WASHINGTON — The Senate on Saturday rejected President Obama’s proposal to extend the Bush-era tax breaks for all but the wealthiest taxpayers, a triumph for Republicans who have long called for continuing the income tax cuts for everyone.

The Senate’s verdict set the stage for a possible deal in the coming days to extend the reduced tax rates even on high incomes temporarily, perhaps for up to two years. But with Senate Democrats and the White House badly splintered, and some lawmakers increasingly angry at the idea of sustaining President George W. Bush’s economic policies, the prospects of a compromise remain uncertain.

If Congress does not act, the tax rates expire for everyone on Dec. 31, meaning an increase across the board. The rate in the lowest bracket would rise to 15 percent from 10 percent and in the highest bracket to 39.6 percent from 35 percent.

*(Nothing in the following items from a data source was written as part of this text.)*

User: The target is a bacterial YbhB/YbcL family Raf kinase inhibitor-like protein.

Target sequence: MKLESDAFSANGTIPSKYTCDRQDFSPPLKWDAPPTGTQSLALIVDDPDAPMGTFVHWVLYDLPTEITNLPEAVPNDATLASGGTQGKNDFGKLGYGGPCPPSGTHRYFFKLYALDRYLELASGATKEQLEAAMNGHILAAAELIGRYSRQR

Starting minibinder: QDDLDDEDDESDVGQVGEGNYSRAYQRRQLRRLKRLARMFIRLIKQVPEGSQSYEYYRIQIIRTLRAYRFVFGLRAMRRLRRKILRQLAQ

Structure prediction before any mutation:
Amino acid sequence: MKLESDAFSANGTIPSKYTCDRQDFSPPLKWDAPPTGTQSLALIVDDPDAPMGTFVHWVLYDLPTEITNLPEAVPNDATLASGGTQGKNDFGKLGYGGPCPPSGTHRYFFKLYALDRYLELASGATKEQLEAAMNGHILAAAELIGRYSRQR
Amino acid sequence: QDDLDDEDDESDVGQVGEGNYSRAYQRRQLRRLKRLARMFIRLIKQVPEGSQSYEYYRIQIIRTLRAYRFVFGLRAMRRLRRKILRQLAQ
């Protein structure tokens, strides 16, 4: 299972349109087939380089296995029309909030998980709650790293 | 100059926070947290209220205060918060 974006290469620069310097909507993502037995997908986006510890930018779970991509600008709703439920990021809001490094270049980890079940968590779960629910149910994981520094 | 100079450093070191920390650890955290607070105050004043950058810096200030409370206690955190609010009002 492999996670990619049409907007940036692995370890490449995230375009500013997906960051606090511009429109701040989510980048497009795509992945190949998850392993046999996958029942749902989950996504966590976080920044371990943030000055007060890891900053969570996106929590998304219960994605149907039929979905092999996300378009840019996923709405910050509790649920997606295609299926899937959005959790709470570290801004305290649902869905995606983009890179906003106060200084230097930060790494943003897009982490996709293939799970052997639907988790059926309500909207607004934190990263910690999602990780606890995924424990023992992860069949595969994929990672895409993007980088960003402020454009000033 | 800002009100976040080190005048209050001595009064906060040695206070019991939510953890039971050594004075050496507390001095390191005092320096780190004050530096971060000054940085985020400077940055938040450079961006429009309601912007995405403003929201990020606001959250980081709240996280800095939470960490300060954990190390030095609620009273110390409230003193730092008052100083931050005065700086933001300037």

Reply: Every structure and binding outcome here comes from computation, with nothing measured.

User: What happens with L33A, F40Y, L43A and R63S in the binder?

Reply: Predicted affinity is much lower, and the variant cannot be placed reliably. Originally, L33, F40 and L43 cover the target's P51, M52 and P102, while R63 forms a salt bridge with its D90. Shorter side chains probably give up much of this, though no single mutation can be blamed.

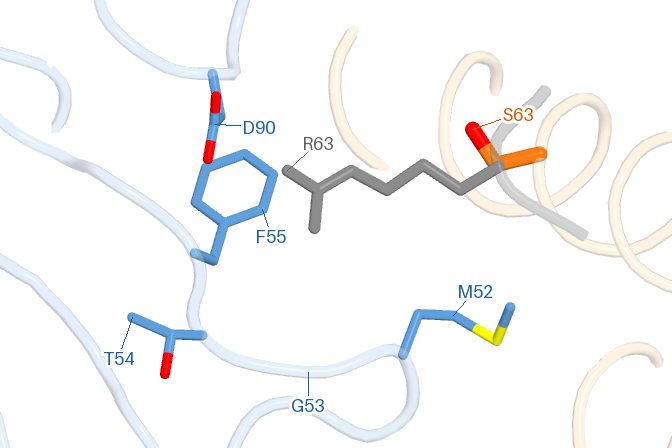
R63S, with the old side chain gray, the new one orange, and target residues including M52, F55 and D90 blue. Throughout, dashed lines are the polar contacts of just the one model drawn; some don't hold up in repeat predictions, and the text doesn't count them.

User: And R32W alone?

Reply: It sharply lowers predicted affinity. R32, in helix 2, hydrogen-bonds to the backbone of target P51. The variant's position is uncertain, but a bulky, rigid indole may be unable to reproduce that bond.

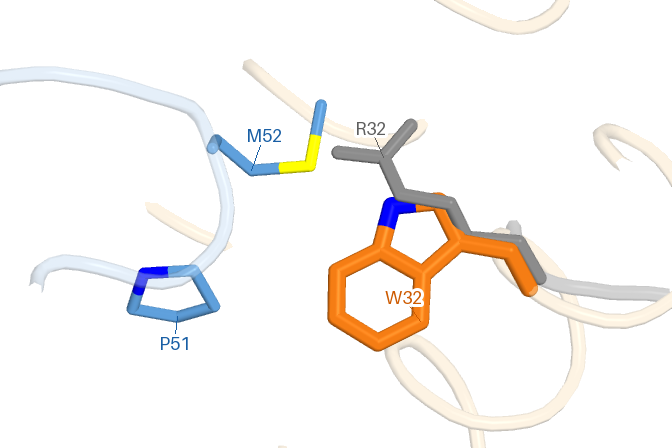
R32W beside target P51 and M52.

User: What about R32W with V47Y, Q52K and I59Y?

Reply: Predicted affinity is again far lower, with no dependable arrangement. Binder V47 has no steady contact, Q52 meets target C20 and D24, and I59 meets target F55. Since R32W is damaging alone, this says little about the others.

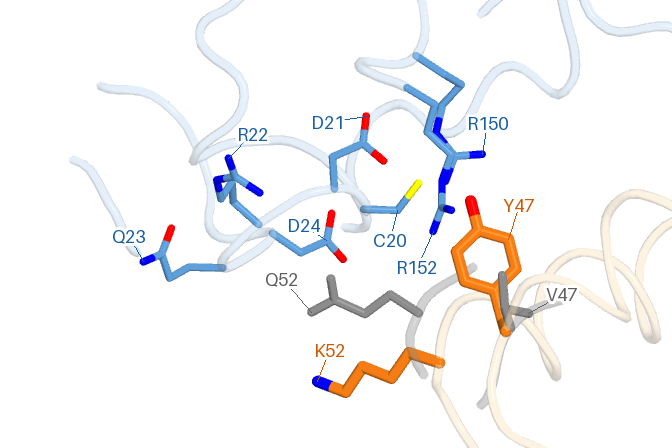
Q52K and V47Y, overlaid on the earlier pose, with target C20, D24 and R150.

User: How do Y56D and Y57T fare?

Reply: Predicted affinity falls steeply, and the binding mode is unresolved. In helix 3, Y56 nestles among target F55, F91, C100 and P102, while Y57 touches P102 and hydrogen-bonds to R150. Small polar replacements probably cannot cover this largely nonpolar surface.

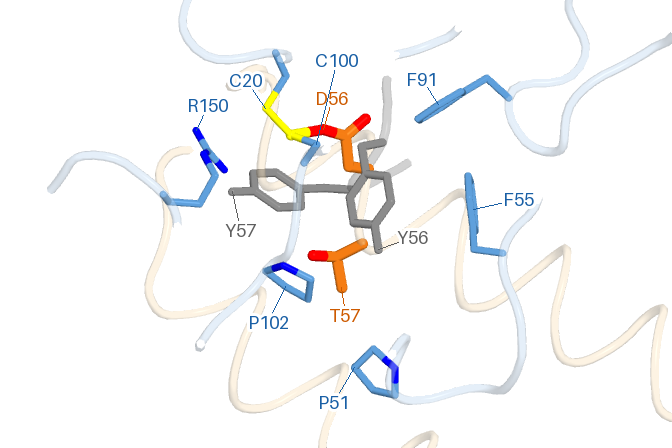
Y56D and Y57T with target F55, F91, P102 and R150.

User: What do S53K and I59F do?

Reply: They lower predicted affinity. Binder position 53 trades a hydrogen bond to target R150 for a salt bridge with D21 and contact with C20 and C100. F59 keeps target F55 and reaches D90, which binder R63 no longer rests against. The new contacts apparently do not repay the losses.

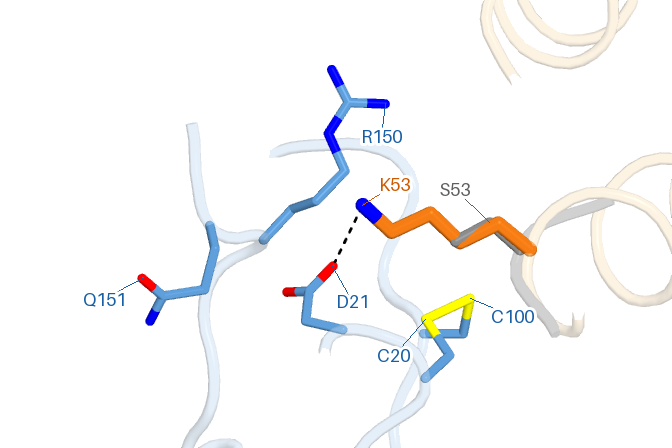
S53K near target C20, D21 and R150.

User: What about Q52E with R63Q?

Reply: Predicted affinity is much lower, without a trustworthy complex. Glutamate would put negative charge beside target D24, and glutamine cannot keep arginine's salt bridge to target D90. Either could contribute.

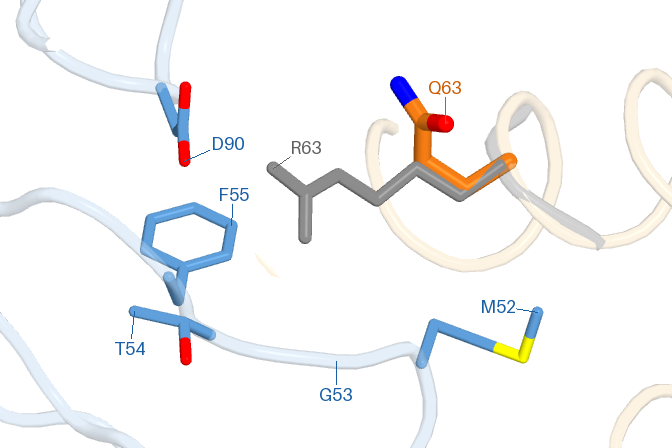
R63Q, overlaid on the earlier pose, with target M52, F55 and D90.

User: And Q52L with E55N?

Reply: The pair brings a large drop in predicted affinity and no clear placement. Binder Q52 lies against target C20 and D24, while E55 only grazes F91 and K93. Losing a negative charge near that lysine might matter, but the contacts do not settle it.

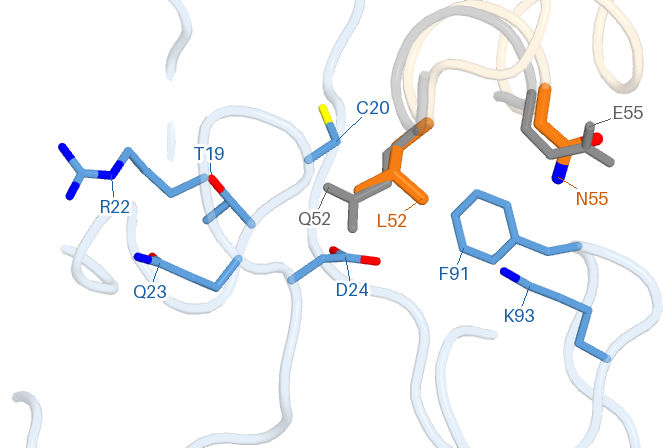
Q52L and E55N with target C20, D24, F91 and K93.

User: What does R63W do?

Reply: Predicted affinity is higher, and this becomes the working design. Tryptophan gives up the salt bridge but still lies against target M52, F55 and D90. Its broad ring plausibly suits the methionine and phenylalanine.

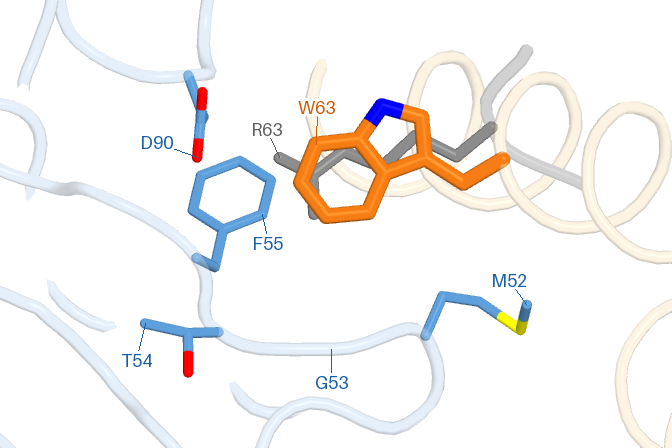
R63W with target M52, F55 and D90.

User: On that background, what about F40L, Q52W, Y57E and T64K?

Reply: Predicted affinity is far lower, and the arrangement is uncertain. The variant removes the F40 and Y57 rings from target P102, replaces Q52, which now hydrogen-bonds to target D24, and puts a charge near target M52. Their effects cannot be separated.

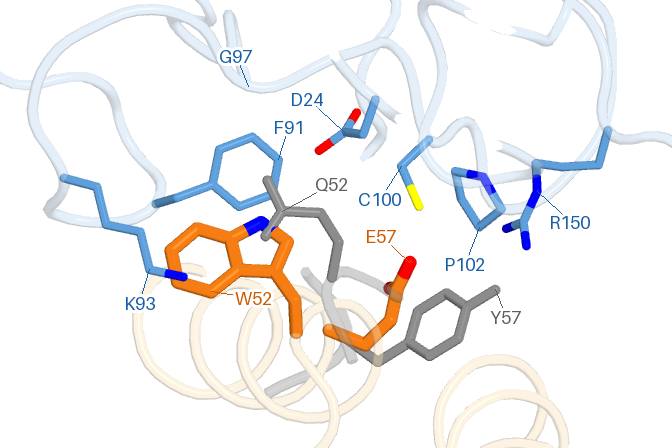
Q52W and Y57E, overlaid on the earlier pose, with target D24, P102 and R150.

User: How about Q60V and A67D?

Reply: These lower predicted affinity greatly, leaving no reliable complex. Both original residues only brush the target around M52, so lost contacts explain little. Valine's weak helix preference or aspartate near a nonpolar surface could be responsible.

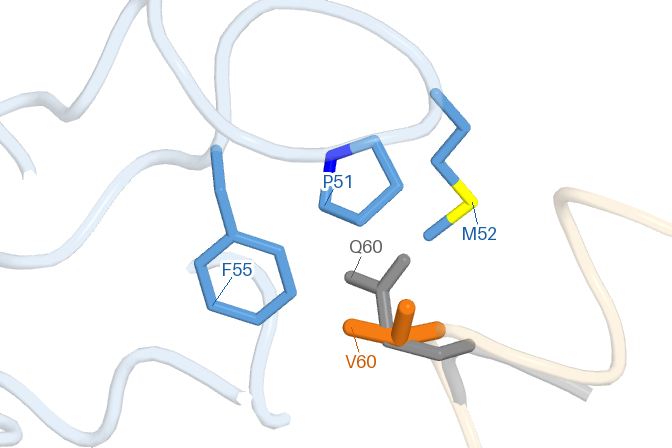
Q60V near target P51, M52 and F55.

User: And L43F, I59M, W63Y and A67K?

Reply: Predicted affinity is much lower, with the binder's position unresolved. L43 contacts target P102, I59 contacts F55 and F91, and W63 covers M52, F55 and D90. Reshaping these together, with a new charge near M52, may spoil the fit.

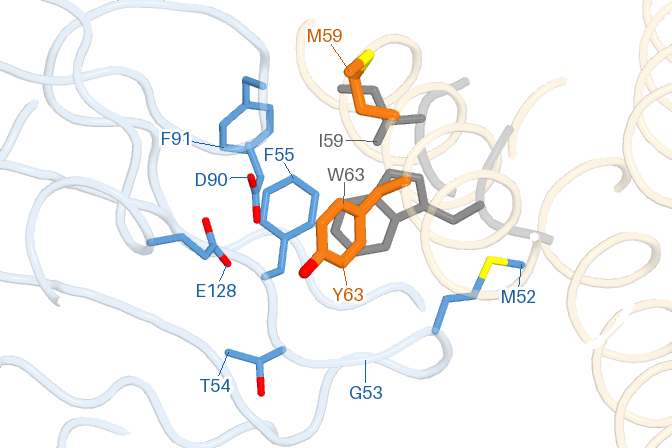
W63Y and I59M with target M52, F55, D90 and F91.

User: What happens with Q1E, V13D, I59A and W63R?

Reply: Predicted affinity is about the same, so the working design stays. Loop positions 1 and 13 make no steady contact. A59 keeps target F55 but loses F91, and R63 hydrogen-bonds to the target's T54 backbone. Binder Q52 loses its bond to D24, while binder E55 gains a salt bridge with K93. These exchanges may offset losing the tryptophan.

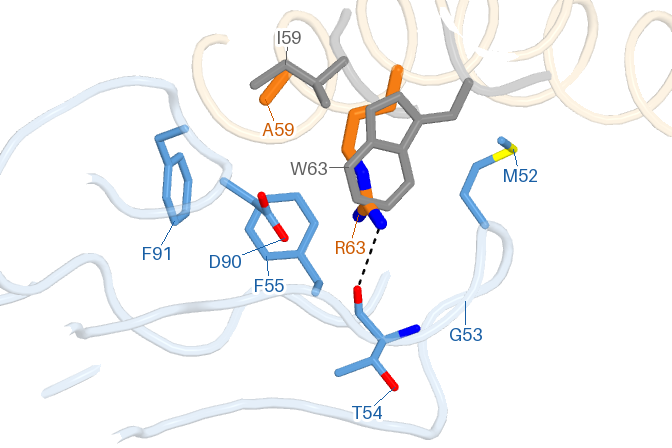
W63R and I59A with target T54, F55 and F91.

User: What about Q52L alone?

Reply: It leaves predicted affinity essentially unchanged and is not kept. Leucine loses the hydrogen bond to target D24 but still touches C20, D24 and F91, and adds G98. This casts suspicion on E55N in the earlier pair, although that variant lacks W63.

The administration and Congressional leaders have been discussing a plan that would temporarily extend the income tax rates, and also include a one-year extension of jobless aid for the long-term unemployed, which has started to run out.

White House officials said they were pressing to continue other tax breaks for middle- and lower-income Americans included in the 2009 stimulus plan, which Republicans said they were considering. Many other taxes, including the estate tax, the alternative minimum tax, and taxes on capital gains, interest and dividends are also part of the talks.

Mr. Obama’s preferred plan fell seven votes short of the 60 it needed to advance under Senate rules. The vote was 53 to 36, on a bill adopted by the House on Thursday, that would end the Bush-era cuts on income above $250,000 a year for couples and $200,000 a year for individuals — a step Mr. Obama had hoped to take at the start of this year, but abandoned for fear of worsening the most severe recession since the Great Depression.

Republicans voted unanimously against the House-passed bill, and they were joined by four Democrats — Senators Russ Feingold of Wisconsin, Joe Manchin III of West Virginia, Ben Nelson of Nebraska, and Jim Webb of Virginia — as well as by Senator Joseph I. Lieberman, independent of Connecticut.